Richard North, 19/10/2016  
 


While the media is still stumbling around, trying (and largely failing) to make sense of the available Brexit options – often relying on sources who have less idea than they do – we see the idea of an interim solution gradually taking hold.

Not yet though do we see any coherence in defining an end game, other than the vague offering of a "free trade agreement" with the EU, most often expressed in terms of the EU-Canada trade deal (CETA), which has yet to be ratified.

But, if the interim package is to involve continued participation in the Single Market via the EEA, what none of these media geniuses are asking is why industry and commerce would accept such a transition.

After all, the EEA Agreement offers unparalleled access to EU markets, while the Canadian deal – which is one of the most comprehensive negotiated outside the EEA – affords a very substantially reduced rights. There is no logic at all in abandoning an interim deal if the final outcome is substantially worse.

One significant example I have been studying is the issue of mutual recognition – not the recognition of conformity assessment to which we have previously referred, but the mutual recognition of standards.

Within EU law, this principle applies in the so-called non-harmonised sectors, where goods are not subject to common EU rules and may come under the national rules. In that case, in the absence of a harmonising law, a Member State must allow a product lawfully produced and marketed in another Member State into its own market, even if its own local rules impose more stringent (or different) requirements to which the product does not conform.

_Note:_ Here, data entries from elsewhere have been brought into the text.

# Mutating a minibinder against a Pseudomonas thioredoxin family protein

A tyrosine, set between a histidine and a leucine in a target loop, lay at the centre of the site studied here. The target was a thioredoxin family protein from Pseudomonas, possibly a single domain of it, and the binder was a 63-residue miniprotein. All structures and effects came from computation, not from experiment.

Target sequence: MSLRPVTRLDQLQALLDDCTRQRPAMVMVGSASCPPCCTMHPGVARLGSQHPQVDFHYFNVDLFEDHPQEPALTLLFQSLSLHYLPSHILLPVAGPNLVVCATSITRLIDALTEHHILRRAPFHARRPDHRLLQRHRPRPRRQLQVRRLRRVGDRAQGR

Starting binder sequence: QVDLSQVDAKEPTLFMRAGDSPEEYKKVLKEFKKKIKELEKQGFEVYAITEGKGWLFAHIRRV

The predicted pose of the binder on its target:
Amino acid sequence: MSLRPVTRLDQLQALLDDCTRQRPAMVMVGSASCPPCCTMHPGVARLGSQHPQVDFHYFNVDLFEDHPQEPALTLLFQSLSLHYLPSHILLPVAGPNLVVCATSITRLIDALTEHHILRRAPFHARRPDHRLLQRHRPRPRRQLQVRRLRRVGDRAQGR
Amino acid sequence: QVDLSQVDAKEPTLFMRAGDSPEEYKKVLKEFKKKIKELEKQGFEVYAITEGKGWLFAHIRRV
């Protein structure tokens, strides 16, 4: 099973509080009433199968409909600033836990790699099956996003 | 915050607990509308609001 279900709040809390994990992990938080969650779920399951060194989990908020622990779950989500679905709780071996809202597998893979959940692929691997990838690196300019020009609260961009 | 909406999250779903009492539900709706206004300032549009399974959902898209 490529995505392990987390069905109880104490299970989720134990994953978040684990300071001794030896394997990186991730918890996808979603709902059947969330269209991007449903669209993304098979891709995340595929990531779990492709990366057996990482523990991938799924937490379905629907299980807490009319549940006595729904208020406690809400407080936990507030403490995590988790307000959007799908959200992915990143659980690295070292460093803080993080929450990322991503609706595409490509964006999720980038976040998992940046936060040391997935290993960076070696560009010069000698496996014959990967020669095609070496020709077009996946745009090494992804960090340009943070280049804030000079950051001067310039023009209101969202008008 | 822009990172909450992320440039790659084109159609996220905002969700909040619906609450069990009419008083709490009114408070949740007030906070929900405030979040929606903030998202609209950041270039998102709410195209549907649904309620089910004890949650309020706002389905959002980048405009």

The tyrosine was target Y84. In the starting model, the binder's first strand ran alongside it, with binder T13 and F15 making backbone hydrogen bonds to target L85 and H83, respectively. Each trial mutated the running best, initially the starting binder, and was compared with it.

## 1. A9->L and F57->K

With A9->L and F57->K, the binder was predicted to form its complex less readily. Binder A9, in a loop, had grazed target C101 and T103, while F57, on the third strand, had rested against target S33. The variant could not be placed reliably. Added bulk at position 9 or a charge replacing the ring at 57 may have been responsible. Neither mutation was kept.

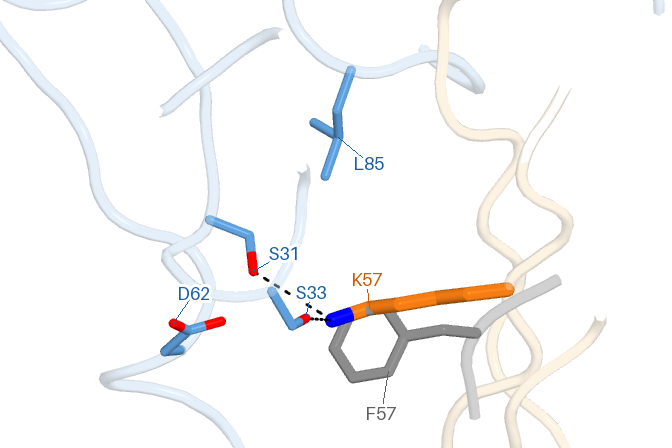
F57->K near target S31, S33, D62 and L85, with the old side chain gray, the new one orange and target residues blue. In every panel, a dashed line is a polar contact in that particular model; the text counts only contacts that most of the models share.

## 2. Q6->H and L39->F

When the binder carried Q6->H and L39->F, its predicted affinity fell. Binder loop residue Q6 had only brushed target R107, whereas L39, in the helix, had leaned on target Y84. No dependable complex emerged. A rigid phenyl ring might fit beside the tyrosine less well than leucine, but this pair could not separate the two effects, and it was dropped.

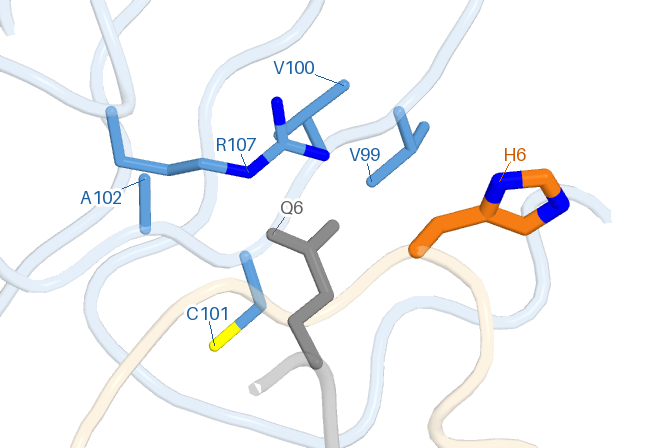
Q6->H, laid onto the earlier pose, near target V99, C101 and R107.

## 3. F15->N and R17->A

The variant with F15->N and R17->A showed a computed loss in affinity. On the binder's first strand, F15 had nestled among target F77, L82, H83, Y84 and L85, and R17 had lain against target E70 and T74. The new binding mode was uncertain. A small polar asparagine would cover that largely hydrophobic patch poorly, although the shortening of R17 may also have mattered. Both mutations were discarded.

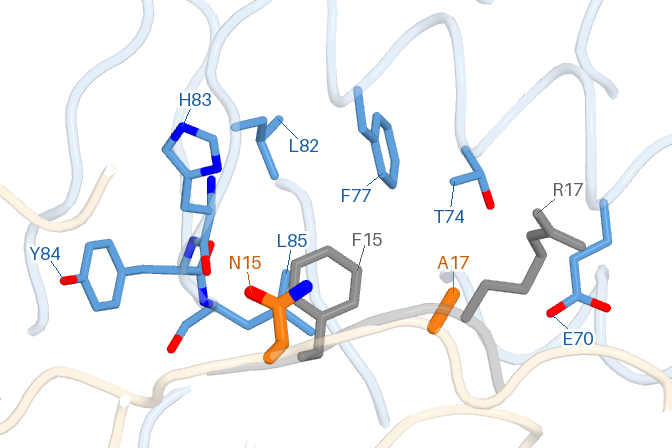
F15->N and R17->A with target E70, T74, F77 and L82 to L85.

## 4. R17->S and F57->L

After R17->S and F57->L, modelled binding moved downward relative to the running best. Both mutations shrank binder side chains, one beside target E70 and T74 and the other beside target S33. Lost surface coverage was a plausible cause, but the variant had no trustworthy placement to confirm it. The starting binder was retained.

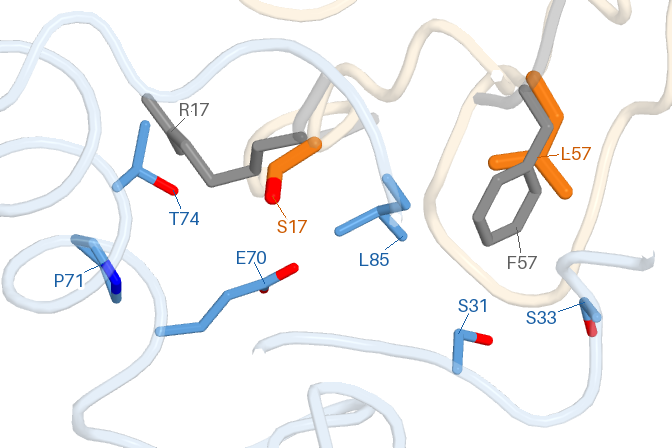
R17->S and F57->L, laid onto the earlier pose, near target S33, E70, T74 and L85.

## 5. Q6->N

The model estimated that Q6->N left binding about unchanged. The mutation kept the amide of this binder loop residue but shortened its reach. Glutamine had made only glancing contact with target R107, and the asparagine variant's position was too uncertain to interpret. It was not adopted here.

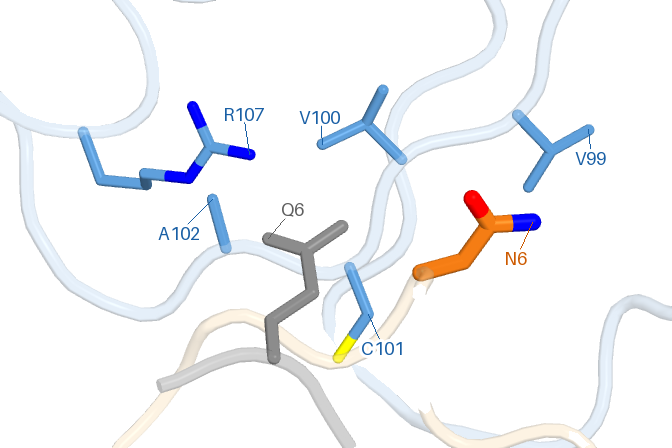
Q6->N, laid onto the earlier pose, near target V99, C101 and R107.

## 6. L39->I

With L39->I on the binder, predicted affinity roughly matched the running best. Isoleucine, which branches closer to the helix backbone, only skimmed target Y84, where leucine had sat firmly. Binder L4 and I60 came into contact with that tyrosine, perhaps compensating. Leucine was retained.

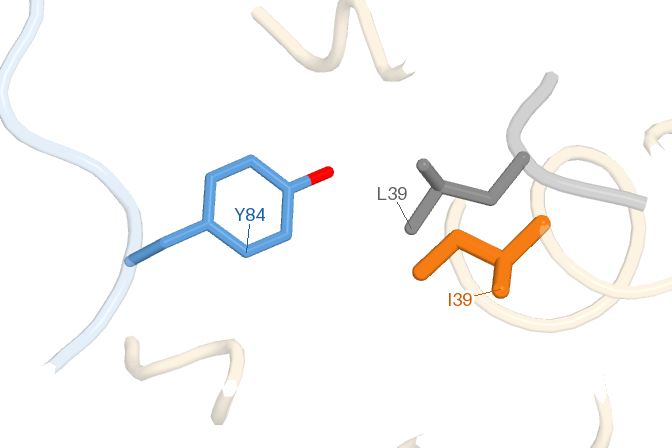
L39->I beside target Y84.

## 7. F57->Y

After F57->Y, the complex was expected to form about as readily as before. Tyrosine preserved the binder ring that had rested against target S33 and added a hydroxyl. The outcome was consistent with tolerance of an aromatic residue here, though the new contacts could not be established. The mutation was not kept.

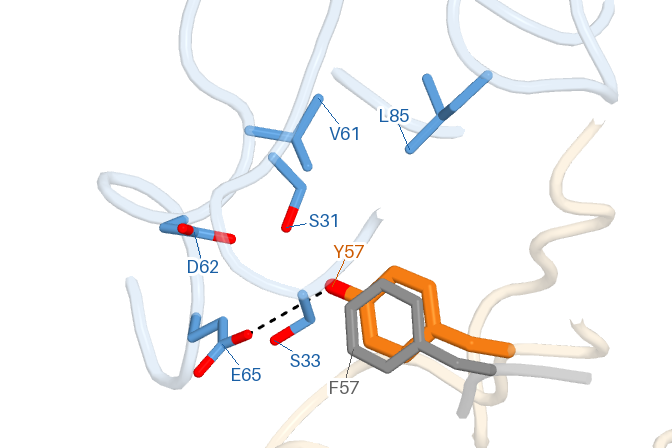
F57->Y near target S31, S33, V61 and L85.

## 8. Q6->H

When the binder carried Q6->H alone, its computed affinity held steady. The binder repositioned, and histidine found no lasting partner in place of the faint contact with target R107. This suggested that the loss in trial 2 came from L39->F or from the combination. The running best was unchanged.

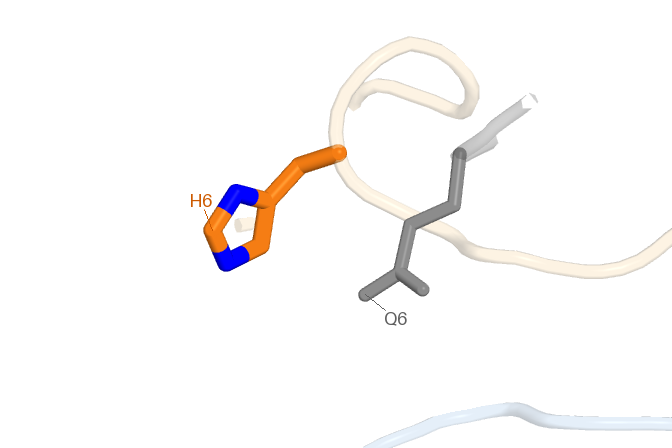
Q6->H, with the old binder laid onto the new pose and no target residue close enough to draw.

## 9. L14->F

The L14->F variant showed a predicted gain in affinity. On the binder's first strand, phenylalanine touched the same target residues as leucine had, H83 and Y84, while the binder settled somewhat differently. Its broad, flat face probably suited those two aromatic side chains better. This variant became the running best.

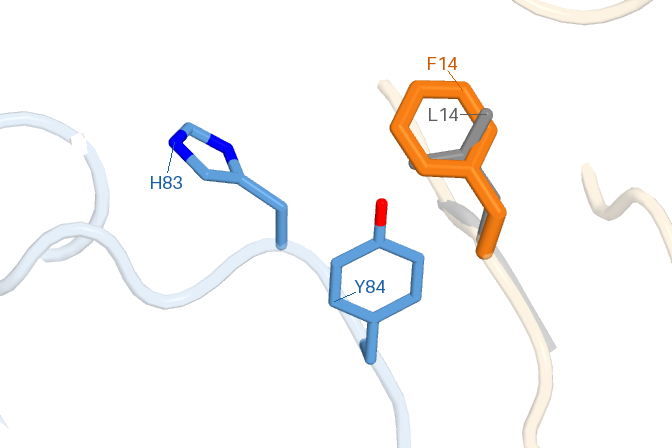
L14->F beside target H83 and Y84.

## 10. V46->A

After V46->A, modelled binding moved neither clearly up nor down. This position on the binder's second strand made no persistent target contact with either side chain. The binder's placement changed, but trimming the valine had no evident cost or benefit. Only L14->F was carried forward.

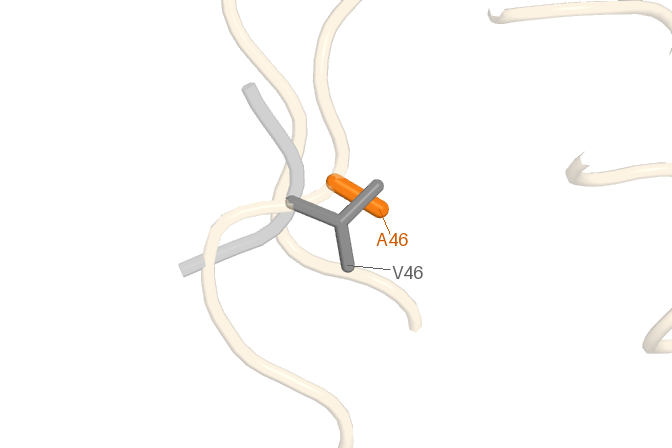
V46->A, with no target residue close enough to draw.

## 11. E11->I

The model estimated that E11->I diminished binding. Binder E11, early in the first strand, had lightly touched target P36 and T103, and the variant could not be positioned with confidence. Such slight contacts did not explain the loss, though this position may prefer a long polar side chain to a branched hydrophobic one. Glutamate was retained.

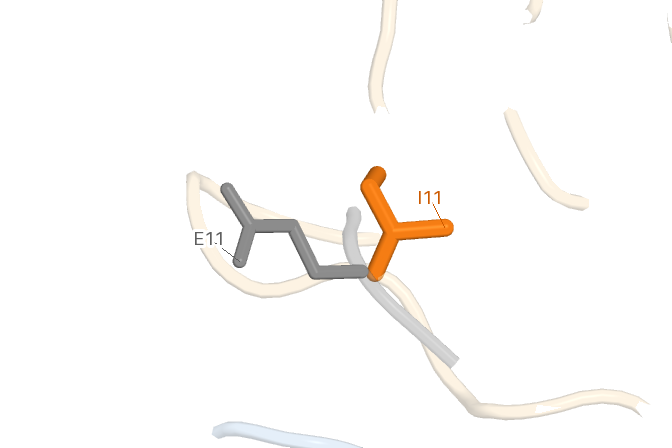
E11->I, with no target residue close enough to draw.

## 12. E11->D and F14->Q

Ironically, this principle was not initially promulgated by the European Commission, but emerged from a ruling from the much-maligned ECJ, in the now famous Cassis de Dijon case of 1979, cemented in by Case 113/80 of 1981.

For over 20 years, traders largely relied on the case law: the principle was not fully incorporated into EU law until 2008, in Regulation (EC) No 764/2008, "laying down procedures relating to the application of certain national technical rules to products lawfully marketed in another Member State".

As an aside, the title itself (as well as the text) illustrates some of the limitations of Mrs May's intention to repatriate EU law. Even if the UK adopts this law, it will have no effect on our trade relations with the EU because the principle applies to goods produced in one Member State and marketed in another. When we leave the EU, we will no longer be a Member State, so the law will not apply to us – unless special provisions are made by the EU.

A suitable provision could be continued participation in the EEA as the Regulation has been incorporated into the Agreement by virtue of Annex II Part II (page 214), following EEA Joint Committee Decision No 126/2012 - with the exception of food and animal products.

That, however, is as far as you will get, outside the EU/EEA. When it comes to the fabled 1,508-page EU-Canada Agreement, the Parties merely endeavour to undertake regulatory cooperation activities that may include:
… identifying the appropriate approach to reduce adverse effects of existing regulatory differences on bilateral trade and investment in sectors identified by a Party, including, when appropriate, through greater convergence, mutual recognition, minimising the use of trade and investment distorting regulatory instruments, and the use of international standards, including standards and guides for conformity assessment.
In other words, there is nothing like any blanket mutual recognition principle – not in this trade agreement nor any other.

The effect of the UK leaving the EU and not continuing with the EEA Agreement, therefore, would be dire. Where there is no EU harmonising law covering specific products – which accounts for about 20 percent of our trade in goods – our exporters would have to comply with the local laws of each Member State to which they send goods. With different standards applying to different states, exporting would become somewhat complicated (and considerably more expensive) - increasing costs by as much as 20 percent..   

Nevertheless, there are always those optimists who suggest that Member States would take a relaxed view of regulatory divergences, and would not apply local codes to UK goods. But we are unlikely to be so fortunate. 

Even with mutual recognition in place, a 142-page report on the "Evaluation of the Application of the mutual recognition principle in the field of goods" for the Commission suggests that the principle "is still not achieving its objectives", particularly as the knowledge of the functioning of the principle is generally at a rather low level among companies and Member State authorities.

So problematic is its implementation that the trade body Business Europe recently complained that national standards were interfering with the free circulation of goods.

The Commission, therefore, is to present an EU-wide Action Plan to raise awareness of the principle of mutual recognition, and is to revise the Mutual Recognition Regulation to improve its functioning. This is part of its strategy to strengthen the Single Market – something of which the UK will not be part.

And there is yet another illustration – this time of the dynamic nature of the Single Market. It is subject to constant change and development, in which the UK currently participates but will no longer if we stand apart from it after Brexit.

Thus, should we take advantage of the EEA-interim solution – assuming we can – the divergence between the Single Market and any free trade agreement that we can broker is likely to increase. The idea then of using an interim arrangement to buy time to negotiate something worse then starts to look absurd.

Without some serious thought, therefore, the idea of an interim solution isn't going to fly. And one of the add-ons which we will have to secure in any end game is the full application of the mutual recognition principle.